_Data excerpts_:

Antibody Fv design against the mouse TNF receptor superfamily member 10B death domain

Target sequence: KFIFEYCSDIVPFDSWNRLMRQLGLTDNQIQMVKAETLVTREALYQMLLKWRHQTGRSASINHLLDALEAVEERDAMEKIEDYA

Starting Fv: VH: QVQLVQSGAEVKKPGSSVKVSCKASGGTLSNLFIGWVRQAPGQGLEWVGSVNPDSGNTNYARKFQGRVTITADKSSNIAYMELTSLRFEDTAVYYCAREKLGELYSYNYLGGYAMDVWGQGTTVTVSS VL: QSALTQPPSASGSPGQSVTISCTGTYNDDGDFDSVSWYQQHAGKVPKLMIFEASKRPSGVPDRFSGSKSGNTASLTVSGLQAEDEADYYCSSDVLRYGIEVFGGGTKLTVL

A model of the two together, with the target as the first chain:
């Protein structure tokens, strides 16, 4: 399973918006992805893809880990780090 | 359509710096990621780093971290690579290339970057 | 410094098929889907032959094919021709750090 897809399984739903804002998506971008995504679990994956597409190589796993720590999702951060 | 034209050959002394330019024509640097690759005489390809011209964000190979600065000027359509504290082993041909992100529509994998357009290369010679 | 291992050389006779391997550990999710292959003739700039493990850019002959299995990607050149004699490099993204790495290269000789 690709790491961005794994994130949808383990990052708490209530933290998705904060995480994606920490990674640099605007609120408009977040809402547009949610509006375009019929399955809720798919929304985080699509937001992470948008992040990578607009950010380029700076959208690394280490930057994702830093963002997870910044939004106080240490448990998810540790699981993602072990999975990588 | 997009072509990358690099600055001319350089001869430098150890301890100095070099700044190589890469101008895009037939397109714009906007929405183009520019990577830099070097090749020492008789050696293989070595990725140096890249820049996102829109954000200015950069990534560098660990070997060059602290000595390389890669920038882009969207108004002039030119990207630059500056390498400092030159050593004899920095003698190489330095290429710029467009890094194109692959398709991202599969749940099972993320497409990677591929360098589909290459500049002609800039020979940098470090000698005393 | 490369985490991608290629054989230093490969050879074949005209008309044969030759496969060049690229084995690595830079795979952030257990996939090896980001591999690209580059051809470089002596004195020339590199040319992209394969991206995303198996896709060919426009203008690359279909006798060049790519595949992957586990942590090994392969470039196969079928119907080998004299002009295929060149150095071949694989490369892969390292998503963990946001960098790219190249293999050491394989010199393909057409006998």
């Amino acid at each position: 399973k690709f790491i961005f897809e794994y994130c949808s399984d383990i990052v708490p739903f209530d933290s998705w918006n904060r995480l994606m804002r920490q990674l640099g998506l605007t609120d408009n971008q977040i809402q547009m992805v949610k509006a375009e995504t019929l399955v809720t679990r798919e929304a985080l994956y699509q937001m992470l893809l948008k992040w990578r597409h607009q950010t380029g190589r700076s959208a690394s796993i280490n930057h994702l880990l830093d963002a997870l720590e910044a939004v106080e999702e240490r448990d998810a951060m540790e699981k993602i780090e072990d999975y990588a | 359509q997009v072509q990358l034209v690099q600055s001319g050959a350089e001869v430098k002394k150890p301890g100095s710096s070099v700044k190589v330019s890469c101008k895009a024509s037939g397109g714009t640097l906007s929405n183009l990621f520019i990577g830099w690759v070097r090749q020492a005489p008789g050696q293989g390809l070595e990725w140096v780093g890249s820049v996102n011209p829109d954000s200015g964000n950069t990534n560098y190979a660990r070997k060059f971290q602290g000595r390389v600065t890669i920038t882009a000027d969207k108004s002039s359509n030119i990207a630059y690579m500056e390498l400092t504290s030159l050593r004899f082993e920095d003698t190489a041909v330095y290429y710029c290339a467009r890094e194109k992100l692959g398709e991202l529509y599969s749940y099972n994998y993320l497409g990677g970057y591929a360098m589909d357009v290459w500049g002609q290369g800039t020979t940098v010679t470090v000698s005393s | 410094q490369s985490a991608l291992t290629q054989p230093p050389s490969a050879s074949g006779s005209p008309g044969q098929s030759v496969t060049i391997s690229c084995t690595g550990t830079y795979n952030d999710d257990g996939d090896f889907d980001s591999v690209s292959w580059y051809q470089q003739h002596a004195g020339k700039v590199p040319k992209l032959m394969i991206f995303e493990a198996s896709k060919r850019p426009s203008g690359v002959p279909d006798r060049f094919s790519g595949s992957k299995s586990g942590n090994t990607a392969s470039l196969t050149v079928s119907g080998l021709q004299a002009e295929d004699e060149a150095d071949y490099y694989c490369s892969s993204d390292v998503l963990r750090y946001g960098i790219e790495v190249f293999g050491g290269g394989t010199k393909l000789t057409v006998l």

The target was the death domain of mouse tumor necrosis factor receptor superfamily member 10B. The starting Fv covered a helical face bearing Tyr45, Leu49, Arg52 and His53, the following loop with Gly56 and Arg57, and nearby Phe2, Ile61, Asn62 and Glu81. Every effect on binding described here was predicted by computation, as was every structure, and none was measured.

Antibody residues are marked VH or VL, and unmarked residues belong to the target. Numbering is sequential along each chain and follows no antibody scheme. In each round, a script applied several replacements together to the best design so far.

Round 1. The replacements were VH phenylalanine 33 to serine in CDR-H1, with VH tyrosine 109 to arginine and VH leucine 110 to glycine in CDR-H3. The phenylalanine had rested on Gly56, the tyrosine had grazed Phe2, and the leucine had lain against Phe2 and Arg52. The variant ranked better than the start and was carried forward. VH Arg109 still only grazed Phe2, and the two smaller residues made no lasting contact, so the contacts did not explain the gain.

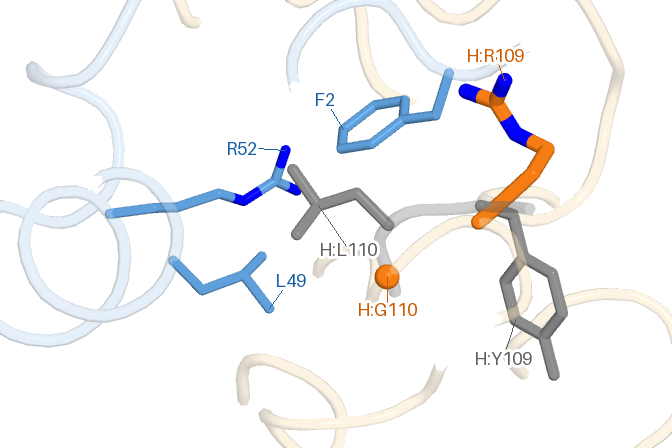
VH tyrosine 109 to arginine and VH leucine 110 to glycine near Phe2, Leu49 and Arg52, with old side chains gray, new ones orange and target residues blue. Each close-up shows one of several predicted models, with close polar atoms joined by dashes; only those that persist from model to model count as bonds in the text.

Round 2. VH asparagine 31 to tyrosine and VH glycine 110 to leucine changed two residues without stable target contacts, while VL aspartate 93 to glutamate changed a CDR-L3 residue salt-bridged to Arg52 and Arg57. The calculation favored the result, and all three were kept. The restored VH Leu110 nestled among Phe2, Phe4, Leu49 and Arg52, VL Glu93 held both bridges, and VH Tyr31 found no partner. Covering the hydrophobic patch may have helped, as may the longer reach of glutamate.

_Task requirements_: Once the pictures are removed, return the entries exactly as they stand.

_Task solution_:
Antibody Fv design against the mouse TNF receptor superfamily member 10B death domain

Target sequence: KFIFEYCSDIVPFDSWNRLMRQLGLTDNQIQMVKAETLVTREALYQMLLKWRHQTGRSASINHLLDALEAVEERDAMEKIEDYA

Starting Fv: VH: QVQLVQSGAEVKKPGSSVKVSCKASGGTLSNLFIGWVRQAPGQGLEWVGSVNPDSGNTNYARKFQGRVTITADKSSNIAYMELTSLRFEDTAVYYCAREKLGELYSYNYLGGYAMDVWGQGTTVTVSS VL: QSALTQPPSASGSPGQSVTISCTGTYNDDGDFDSVSWYQQHAGKVPKLMIFEASKRPSGVPDRFSGSKSGNTASLTVSGLQAEDEADYYCSSDVLRYGIEVFGGGTKLTVL

A model of the two together, with the target as the first chain:
């Protein structure tokens, strides 16, 4: 399973918006992805893809880990780090 | 359509710096990621780093971290690579290339970057 | 410094098929889907032959094919021709750090 897809399984739903804002998506971008995504679990994956597409190589796993720590999702951060 | 034209050959002394330019024509640097690759005489390809011209964000190979600065000027359509504290082993041909992100529509994998357009290369010679 | 291992050389006779391997550990999710292959003739700039493990850019002959299995990607050149004699490099993204790495290269000789 690709790491961005794994994130949808383990990052708490209530933290998705904060995480994606920490990674640099605007609120408009977040809402547009949610509006375009019929399955809720798919929304985080699509937001992470948008992040990578607009950010380029700076959208690394280490930057994702830093963002997870910044939004106080240490448990998810540790699981993602072990999975990588 | 997009072509990358690099600055001319350089001869430098150890301890100095070099700044190589890469101008895009037939397109714009906007929405183009520019990577830099070097090749020492008789050696293989070595990725140096890249820049996102829109954000200015950069990534560098660990070997060059602290000595390389890669920038882009969207108004002039030119990207630059500056390498400092030159050593004899920095003698190489330095290429710029467009890094194109692959398709991202599969749940099972993320497409990677591929360098589909290459500049002609800039020979940098470090000698005393 | 490369985490991608290629054989230093490969050879074949005209008309044969030759496969060049690229084995690595830079795979952030257990996939090896980001591999690209580059051809470089002596004195020339590199040319992209394969991206995303198996896709060919426009203008690359279909006798060049790519595949992957586990942590090994392969470039196969079928119907080998004299002009295929060149150095071949694989490369892969390292998503963990946001960098790219190249293999050491394989010199393909057409006998």
């Amino acid at each position: 399973k690709f790491i961005f897809e794994y994130c949808s399984d383990i990052v708490p739903f209530d933290s998705w918006n904060r995480l994606m804002r920490q990674l640099g998506l605007t609120d408009n971008q977040i809402q547009m992805v949610k509006a375009e995504t019929l399955v809720t679990r798919e929304a985080l994956y699509q937001m992470l893809l948008k992040w990578r597409h607009q950010t380029g190589r700076s959208a690394s796993i280490n930057h994702l880990l830093d963002a997870l720590e910044a939004v106080e999702e240490r448990d998810a951060m540790e699981k993602i780090e072990d999975y990588a | 359509q997009v072509q990358l034209v690099q600055s001319g050959a350089e001869v430098k002394k150890p301890g100095s710096s070099v700044k190589v330019s890469c101008k895009a024509s037939g397109g714009t640097l906007s929405n183009l990621f520019i990577g830099w690759v070097r090749q020492a005489p008789g050696q293989g390809l070595e990725w140096v780093g890249s820049v996102n011209p829109d954000s200015g964000n950069t990534n560098y190979a660990r070997k060059f971290q602290g000595r390389v600065t890669i920038t882009a000027d969207k108004s002039s359509n030119i990207a630059y690579m500056e390498l400092t504290s030159l050593r004899f082993e920095d003698t190489a041909v330095y290429y710029c290339a467009r890094e194109k992100l692959g398709e991202l529509y599969s749940y099972n994998y993320l497409g990677g970057y591929a360098m589909d357009v290459w500049g002609q290369g800039t020979t940098v010679t470090v000698s005393s | 410094q490369s985490a991608l291992t290629q054989p230093p050389s490969a050879s074949g006779s005209p008309g044969q098929s030759v496969t060049i391997s690229c084995t690595g550990t830079y795979n952030d999710d257990g996939d090896f889907d980001s591999v690209s292959w580059y051809q470089q003739h002596a004195g020339k700039v590199p040319k992209l032959m394969i991206f995303e493990a198996s896709k060919r850019p426009s203008g690359v002959p279909d006798r060049f094919s790519g595949s992957k299995s586990g942590n090994t990607a392969s470039l196969t050149v079928s119907g080998l021709q004299a002009e295929d004699e060149a150095d071949y490099y694989c490369s892969s993204d390292v998503l963990r750090y946001g960098i790219e790495v190249f293999g050491g290269g394989t010199k393909l000789t057409v006998l």

The target was the death domain of mouse tumor necrosis factor receptor superfamily member 10B. The starting Fv covered a helical face bearing Tyr45, Leu49, Arg52 and His53, the following loop with Gly56 and Arg57, and nearby Phe2, Ile61, Asn62 and Glu81. Every effect on binding described here was predicted by computation, as was every structure, and none was measured.

Antibody residues are marked VH or VL, and unmarked residues belong to the target. Numbering is sequential along each chain and follows no antibody scheme. In each round, a script applied several replacements together to the best design so far.

Round 1. The replacements were VH phenylalanine 33 to serine in CDR-H1, with VH tyrosine 109 to arginine and VH leucine 110 to glycine in CDR-H3. The phenylalanine had rested on Gly56, the tyrosine had grazed Phe2, and the leucine had lain against Phe2 and Arg52. The variant ranked better than the start and was carried forward. VH Arg109 still only grazed Phe2, and the two smaller residues made no lasting contact, so the contacts did not explain the gain.

VH tyrosine 109 to arginine and VH leucine 110 to glycine near Phe2, Leu49 and Arg52, with old side chains gray, new ones orange and target residues blue. Each close-up shows one of several predicted models, with close polar atoms joined by dashes; only those that persist from model to model count as bonds in the text.

Round 2. VH asparagine 31 to tyrosine and VH glycine 110 to leucine changed two residues without stable target contacts, while VL aspartate 93 to glutamate changed a CDR-L3 residue salt-bridged to Arg52 and Arg57. The calculation favored the result, and all three were kept. The restored VH Leu110 nestled among Phe2, Phe4, Leu49 and Arg52, VL Glu93 held both bridges, and VH Tyr31 found no partner. Covering the hydrophobic patch may have helped, as may the longer reach of glutamate.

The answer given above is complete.